Consolidated Infrastructure share price loses another 37% on more bad earnings news
The decline in profit is going to be worse than the 55% drop flagged last week, as the risks facing its power subsidiary are bigger than it previously assumed
Consolidated Infrastructure Group’s share price crashed 37% to R5 on Tuesday, after it said its expected earnings decline would be worse than its earlier forecast of 55%.
Tuesday’s crash followed a 21% drop on November 9, when the engineering group issued a trading statement saying it expected to report before November 30 that its basic and headline earnings per share for the year to end-August would decline by as much as 55%.
Consolidated Infrastructure Group said in Tuesday’s statement that at a board meeting on Monday to approve the results, directors decided that risks related to three large, multiyear engineering contracts on which power projects subsidiary Conco was working, were not being accounted for fully.

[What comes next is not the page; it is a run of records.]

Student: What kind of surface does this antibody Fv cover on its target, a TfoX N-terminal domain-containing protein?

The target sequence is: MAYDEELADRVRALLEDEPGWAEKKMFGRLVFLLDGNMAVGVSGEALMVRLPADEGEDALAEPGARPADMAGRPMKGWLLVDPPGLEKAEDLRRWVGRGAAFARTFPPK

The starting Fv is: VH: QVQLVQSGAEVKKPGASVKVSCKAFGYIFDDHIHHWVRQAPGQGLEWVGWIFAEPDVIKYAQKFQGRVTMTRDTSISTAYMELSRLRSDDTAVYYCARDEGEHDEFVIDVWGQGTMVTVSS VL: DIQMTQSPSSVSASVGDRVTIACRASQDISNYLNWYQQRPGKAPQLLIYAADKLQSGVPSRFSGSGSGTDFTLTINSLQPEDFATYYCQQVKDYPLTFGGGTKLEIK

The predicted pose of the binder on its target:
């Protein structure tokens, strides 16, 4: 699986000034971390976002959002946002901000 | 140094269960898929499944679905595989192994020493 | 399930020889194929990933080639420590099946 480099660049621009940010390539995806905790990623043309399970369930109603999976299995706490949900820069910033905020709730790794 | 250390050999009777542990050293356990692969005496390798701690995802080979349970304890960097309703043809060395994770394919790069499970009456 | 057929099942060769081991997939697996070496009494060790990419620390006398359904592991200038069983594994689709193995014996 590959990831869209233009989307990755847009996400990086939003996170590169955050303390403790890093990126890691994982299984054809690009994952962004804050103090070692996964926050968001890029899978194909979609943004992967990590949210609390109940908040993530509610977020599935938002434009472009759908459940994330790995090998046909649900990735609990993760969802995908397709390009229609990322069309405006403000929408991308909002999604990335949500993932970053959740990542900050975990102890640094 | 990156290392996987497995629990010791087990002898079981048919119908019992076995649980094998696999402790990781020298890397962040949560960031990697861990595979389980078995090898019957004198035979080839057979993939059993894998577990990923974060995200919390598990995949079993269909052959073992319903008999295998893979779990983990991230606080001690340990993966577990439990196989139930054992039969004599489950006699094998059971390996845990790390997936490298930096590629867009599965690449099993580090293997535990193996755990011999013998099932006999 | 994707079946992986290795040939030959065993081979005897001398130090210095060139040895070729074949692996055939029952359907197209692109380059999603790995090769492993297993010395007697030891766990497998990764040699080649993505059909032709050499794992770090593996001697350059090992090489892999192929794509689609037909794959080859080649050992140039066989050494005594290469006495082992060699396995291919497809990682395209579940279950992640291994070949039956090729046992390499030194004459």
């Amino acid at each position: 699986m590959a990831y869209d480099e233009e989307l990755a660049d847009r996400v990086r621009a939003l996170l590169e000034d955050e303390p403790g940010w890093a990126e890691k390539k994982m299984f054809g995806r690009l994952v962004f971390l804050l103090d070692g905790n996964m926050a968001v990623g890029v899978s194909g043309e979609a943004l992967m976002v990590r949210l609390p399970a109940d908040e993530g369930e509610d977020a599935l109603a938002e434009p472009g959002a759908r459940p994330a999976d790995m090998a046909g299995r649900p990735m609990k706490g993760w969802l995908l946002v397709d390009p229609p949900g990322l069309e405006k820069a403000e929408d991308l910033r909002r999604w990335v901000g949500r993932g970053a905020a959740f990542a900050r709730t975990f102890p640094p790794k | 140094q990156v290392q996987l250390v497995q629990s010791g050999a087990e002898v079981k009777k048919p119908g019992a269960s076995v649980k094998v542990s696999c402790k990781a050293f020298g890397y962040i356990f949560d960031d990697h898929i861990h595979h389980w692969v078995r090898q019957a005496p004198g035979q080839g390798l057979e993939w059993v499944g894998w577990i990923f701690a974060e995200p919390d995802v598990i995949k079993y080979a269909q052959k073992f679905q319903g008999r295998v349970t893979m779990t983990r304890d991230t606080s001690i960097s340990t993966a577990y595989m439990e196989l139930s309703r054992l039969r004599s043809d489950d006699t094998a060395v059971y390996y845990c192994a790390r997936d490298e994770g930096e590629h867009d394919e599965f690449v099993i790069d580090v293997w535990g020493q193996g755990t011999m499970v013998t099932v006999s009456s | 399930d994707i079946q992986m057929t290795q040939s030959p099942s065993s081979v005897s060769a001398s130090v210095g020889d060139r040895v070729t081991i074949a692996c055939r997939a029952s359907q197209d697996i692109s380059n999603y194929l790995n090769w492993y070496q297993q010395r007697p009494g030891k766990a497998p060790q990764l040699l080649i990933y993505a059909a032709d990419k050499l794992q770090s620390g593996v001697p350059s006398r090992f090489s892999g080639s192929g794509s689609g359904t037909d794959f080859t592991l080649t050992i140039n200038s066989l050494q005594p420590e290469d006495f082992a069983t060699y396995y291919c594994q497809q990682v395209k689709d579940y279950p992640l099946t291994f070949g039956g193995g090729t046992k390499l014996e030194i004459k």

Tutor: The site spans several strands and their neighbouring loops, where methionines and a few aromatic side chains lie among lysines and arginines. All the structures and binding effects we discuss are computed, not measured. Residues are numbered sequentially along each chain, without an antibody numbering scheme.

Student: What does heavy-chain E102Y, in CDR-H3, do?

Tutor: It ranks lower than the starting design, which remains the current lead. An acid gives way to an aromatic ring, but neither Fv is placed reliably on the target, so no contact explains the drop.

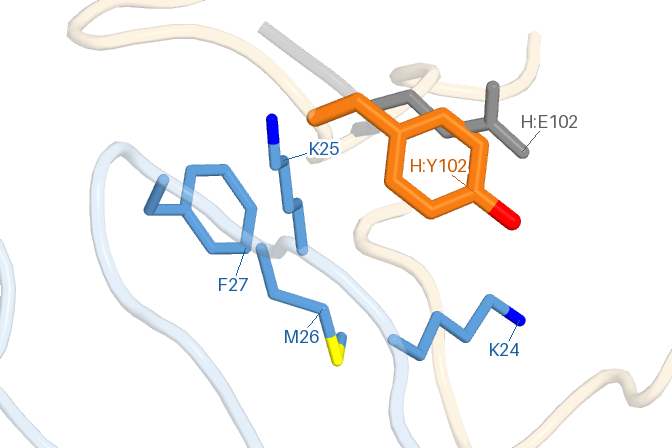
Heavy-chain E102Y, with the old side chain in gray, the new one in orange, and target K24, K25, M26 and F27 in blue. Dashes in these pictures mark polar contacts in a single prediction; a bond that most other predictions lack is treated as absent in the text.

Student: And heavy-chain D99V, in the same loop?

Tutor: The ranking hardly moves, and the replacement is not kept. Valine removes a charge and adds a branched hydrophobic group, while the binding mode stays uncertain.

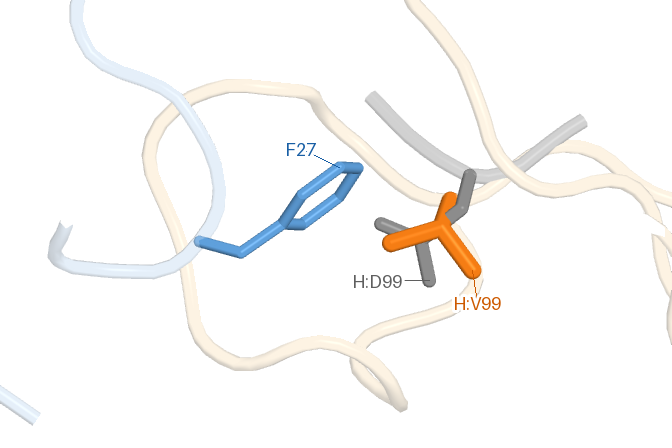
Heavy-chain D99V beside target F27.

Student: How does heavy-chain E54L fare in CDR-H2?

"Whilst these contracts remain profitable, the margins previously recognised may result in adjustments to the results in the current reporting period," the updated trading statement said.
Some of Conco’s projects had become more expensive due to adjustments to the original scope of the work required, and it was struggling to recoup this money.
"Conco, in addition, took on a significantly higher number of overhead lines contracts, resulting in higher execution risks and cost overruns having a negative impact of R52m on the August 31 2017 results.
"The results will be further impacted by R9m as a result of a reduction in anticipated profit recognised from Angola Environmental Services, additional amortisation of intangible assets of R12m and a final adjustment to our foreign exchange loss of R19m."
Echoing problems reported by other engineering groups, Consolidated Infrastructure Group said it had suffered from political and civil unrest, delays in the award of and technical signoff on the start of projects, and the contraction of opportunities in the South African power sector.